Toadstools

     As summer ends, toadstools seem to appear from nowhere.

     Technically speaking, a toadstool is a mushroom is a fungus — the same. They are all the fleshy, fruiting bodies growing above ground with a stem, a cap and pores or gills. While it may seem they pop up overnight after a rain, they have been growing for days or weeks. Beneath ground, their inner-connecting root systems can tangle over great distances. (In Oregon, a giant mushroom infiltrates 2,200 underground acres.) Rain gives them the growth spurt to pop above the grass.

     Mushrooms (and toadstools) can look like balls, coral, cups, saucers, shelves on a tree trunk or stump, sponges, icicles and even cauliflower. This diversity of design, according to www.americanmushrooms.com, helps ensure their successful reproduction.

     Toadstools seem to be the name we non-mycologists give to mushrooms we wouldn’t think of eating. 

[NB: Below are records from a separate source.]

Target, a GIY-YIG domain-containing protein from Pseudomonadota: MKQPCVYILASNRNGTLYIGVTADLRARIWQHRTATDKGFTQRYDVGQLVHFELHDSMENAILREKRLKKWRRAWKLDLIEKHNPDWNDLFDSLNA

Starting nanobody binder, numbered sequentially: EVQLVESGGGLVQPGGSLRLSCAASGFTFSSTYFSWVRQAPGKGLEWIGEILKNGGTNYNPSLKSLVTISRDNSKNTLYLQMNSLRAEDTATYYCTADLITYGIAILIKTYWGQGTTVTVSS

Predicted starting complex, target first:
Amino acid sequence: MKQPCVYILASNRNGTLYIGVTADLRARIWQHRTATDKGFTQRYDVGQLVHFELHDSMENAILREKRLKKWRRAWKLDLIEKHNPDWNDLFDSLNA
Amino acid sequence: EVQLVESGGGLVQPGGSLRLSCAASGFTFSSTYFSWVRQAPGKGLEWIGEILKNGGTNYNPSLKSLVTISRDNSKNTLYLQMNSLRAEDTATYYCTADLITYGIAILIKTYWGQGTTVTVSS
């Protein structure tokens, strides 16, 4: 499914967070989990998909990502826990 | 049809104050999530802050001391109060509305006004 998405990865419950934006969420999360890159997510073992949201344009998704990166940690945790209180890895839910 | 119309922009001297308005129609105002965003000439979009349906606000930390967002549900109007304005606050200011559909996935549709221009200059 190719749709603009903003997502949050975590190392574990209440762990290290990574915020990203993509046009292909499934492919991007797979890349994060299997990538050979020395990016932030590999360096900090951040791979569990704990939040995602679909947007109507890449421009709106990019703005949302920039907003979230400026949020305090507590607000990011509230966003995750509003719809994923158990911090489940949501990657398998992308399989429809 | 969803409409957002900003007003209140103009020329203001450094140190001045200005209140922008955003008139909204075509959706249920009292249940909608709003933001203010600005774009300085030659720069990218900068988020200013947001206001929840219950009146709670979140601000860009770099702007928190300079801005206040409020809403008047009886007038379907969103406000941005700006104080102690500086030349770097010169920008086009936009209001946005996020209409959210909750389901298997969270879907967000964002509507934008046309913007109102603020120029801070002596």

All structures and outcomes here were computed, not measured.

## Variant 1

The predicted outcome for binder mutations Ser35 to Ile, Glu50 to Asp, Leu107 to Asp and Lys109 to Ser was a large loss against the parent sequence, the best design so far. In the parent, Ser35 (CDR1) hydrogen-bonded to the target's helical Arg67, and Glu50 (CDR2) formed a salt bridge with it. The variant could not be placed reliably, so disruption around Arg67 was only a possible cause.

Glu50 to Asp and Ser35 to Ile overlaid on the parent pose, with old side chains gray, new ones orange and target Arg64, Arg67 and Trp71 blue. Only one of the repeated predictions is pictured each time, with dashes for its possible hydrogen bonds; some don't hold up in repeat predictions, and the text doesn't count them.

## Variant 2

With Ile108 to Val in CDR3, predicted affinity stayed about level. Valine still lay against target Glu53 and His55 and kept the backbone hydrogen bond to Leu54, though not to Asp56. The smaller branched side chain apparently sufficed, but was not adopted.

     Only about 250 of some 10,000 species of mushrooms in North America are edible. Many others can make you sick or worse. Mushroom or toadstool, don’t eat it unless you are 100 percent sure of its identity.

     Mushroom or toadstool, like all species of fungi they carry out important work decomposing dead organic matter. Many are uniquely adapted to decompose very specific materials, such as lignin in wood. Without them, the nutrients in the dead wood could not return to the soil.

     The complex role that fungi play in plant and forest ecology, as well as their medicinal properties, is, like their roots, a big subject we’re just untangling.